### REQUIRED ACTION
For this exercise, repeat the records below exactly and omit every picture.
Top of INPUT DATA
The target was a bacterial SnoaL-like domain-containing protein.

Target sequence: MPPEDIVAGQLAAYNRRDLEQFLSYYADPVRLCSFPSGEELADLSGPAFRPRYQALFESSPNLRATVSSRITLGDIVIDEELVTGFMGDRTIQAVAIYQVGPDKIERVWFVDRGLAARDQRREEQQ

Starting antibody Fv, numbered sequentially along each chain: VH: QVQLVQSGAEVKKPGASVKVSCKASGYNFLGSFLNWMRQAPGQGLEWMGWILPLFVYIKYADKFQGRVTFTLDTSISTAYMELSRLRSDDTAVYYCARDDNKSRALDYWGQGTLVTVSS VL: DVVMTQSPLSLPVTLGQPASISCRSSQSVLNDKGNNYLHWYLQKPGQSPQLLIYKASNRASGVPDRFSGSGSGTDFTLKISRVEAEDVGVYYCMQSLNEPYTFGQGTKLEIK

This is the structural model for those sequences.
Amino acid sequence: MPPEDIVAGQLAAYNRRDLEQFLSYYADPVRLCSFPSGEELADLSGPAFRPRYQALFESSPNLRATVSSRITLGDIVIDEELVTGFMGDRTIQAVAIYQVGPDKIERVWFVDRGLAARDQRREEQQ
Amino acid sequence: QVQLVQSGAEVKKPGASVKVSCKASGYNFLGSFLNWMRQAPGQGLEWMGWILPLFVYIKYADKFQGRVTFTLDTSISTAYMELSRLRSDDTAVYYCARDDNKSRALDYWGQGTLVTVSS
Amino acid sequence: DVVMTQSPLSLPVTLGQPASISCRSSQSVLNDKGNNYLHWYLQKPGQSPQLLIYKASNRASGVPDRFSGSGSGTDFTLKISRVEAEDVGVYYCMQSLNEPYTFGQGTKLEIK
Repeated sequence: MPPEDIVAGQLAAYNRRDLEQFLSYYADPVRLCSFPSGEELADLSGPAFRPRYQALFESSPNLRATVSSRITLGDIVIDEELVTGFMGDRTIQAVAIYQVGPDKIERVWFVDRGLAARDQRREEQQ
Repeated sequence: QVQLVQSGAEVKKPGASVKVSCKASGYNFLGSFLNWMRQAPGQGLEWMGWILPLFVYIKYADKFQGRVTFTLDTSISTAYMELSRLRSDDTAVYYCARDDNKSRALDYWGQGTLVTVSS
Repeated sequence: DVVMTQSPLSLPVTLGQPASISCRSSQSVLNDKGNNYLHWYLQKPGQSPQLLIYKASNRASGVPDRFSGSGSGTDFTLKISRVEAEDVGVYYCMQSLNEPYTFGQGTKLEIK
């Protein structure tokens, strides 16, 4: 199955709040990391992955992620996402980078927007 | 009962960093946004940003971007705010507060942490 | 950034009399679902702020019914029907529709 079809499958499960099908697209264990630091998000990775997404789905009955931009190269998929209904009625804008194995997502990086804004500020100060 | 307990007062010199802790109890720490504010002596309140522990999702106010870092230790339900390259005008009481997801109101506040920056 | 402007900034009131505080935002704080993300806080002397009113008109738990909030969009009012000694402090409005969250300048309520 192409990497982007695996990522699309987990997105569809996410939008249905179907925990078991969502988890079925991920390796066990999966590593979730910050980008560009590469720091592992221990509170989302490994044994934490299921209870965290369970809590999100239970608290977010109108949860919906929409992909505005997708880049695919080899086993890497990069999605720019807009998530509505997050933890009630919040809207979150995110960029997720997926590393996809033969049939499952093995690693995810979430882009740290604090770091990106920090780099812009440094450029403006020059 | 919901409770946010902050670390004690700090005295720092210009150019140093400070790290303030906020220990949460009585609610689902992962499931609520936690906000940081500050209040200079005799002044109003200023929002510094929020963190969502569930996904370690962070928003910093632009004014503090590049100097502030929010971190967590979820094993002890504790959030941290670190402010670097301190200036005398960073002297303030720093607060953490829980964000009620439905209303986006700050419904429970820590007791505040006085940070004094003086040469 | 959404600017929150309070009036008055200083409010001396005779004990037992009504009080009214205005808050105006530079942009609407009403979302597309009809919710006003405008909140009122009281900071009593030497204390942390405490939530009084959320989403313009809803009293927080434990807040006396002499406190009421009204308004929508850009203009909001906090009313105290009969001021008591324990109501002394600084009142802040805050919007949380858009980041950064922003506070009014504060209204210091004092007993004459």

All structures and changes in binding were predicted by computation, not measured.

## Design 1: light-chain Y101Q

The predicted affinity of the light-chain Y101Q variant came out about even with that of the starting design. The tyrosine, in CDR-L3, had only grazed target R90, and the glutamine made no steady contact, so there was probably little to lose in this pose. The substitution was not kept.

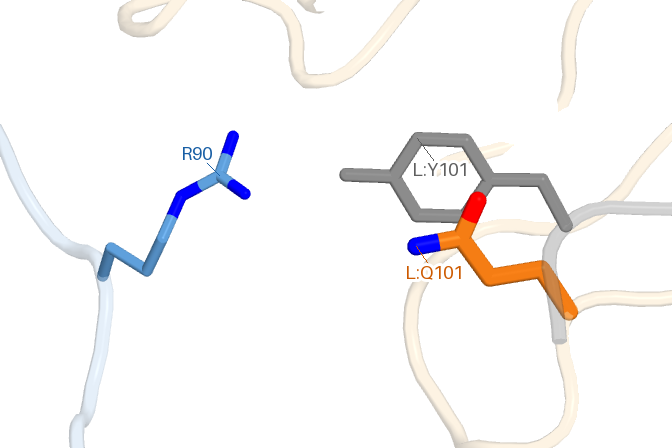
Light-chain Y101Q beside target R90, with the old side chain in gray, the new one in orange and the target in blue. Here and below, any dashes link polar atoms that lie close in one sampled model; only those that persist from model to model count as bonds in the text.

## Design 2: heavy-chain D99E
Bottom of INPUT DATA
### RESULT
The target was a bacterial SnoaL-like domain-containing protein.

Target sequence: MPPEDIVAGQLAAYNRRDLEQFLSYYADPVRLCSFPSGEELADLSGPAFRPRYQALFESSPNLRATVSSRITLGDIVIDEELVTGFMGDRTIQAVAIYQVGPDKIERVWFVDRGLAARDQRREEQQ

Starting antibody Fv, numbered sequentially along each chain: VH: QVQLVQSGAEVKKPGASVKVSCKASGYNFLGSFLNWMRQAPGQGLEWMGWILPLFVYIKYADKFQGRVTFTLDTSISTAYMELSRLRSDDTAVYYCARDDNKSRALDYWGQGTLVTVSS VL: DVVMTQSPLSLPVTLGQPASISCRSSQSVLNDKGNNYLHWYLQKPGQSPQLLIYKASNRASGVPDRFSGSGSGTDFTLKISRVEAEDVGVYYCMQSLNEPYTFGQGTKLEIK

This is the structural model for those sequences.
Amino acid sequence: MPPEDIVAGQLAAYNRRDLEQFLSYYADPVRLCSFPSGEELADLSGPAFRPRYQALFESSPNLRATVSSRITLGDIVIDEELVTGFMGDRTIQAVAIYQVGPDKIERVWFVDRGLAARDQRREEQQ
Amino acid sequence: QVQLVQSGAEVKKPGASVKVSCKASGYNFLGSFLNWMRQAPGQGLEWMGWILPLFVYIKYADKFQGRVTFTLDTSISTAYMELSRLRSDDTAVYYCARDDNKSRALDYWGQGTLVTVSS
Amino acid sequence: DVVMTQSPLSLPVTLGQPASISCRSSQSVLNDKGNNYLHWYLQKPGQSPQLLIYKASNRASGVPDRFSGSGSGTDFTLKISRVEAEDVGVYYCMQSLNEPYTFGQGTKLEIK
Repeated sequence: MPPEDIVAGQLAAYNRRDLEQFLSYYADPVRLCSFPSGEELADLSGPAFRPRYQALFESSPNLRATVSSRITLGDIVIDEELVTGFMGDRTIQAVAIYQVGPDKIERVWFVDRGLAARDQRREEQQ
Repeated sequence: QVQLVQSGAEVKKPGASVKVSCKASGYNFLGSFLNWMRQAPGQGLEWMGWILPLFVYIKYADKFQGRVTFTLDTSISTAYMELSRLRSDDTAVYYCARDDNKSRALDYWGQGTLVTVSS
Repeated sequence: DVVMTQSPLSLPVTLGQPASISCRSSQSVLNDKGNNYLHWYLQKPGQSPQLLIYKASNRASGVPDRFSGSGSGTDFTLKISRVEAEDVGVYYCMQSLNEPYTFGQGTKLEIK
């Protein structure tokens, strides 16, 4: 199955709040990391992955992620996402980078927007 | 009962960093946004940003971007705010507060942490 | 950034009399679902702020019914029907529709 079809499958499960099908697209264990630091998000990775997404789905009955931009190269998929209904009625804008194995997502990086804004500020100060 | 307990007062010199802790109890720490504010002596309140522990999702106010870092230790339900390259005008009481997801109101506040920056 | 402007900034009131505080935002704080993300806080002397009113008109738990909030969009009012000694402090409005969250300048309520 192409990497982007695996990522699309987990997105569809996410939008249905179907925990078991969502988890079925991920390796066990999966590593979730910050980008560009590469720091592992221990509170989302490994044994934490299921209870965290369970809590999100239970608290977010109108949860919906929409992909505005997708880049695919080899086993890497990069999605720019807009998530509505997050933890009630919040809207979150995110960029997720997926590393996809033969049939499952093995690693995810979430882009740290604090770091990106920090780099812009440094450029403006020059 | 919901409770946010902050670390004690700090005295720092210009150019140093400070790290303030906020220990949460009585609610689902992962499931609520936690906000940081500050209040200079005799002044109003200023929002510094929020963190969502569930996904370690962070928003910093632009004014503090590049100097502030929010971190967590979820094993002890504790959030941290670190402010670097301190200036005398960073002297303030720093607060953490829980964000009620439905209303986006700050419904429970820590007791505040006085940070004094003086040469 | 959404600017929150309070009036008055200083409010001396005779004990037992009504009080009214205005808050105006530079942009609407009403979302597309009809919710006003405008909140009122009281900071009593030497204390942390405490939530009084959320989403313009809803009293927080434990807040006396002499406190009421009204308004929508850009203009909001906090009313105290009969001021008591324990109501002394600084009142802040805050919007949380858009980041950064922003506070009014504060209204210091004092007993004459």

All structures and changes in binding were predicted by computation, not measured.

## Design 1: light-chain Y101Q

The predicted affinity of the light-chain Y101Q variant came out about even with that of the starting design. The tyrosine, in CDR-L3, had only grazed target R90, and the glutamine made no steady contact, so there was probably little to lose in this pose. The substitution was not kept.

Light-chain Y101Q beside target R90, with the old side chain in gray, the new one in orange and the target in blue. Here and below, any dashes link polar atoms that lie close in one sampled model; only those that persist from model to model count as bonds in the text.

## Design 2: heavy-chain D99E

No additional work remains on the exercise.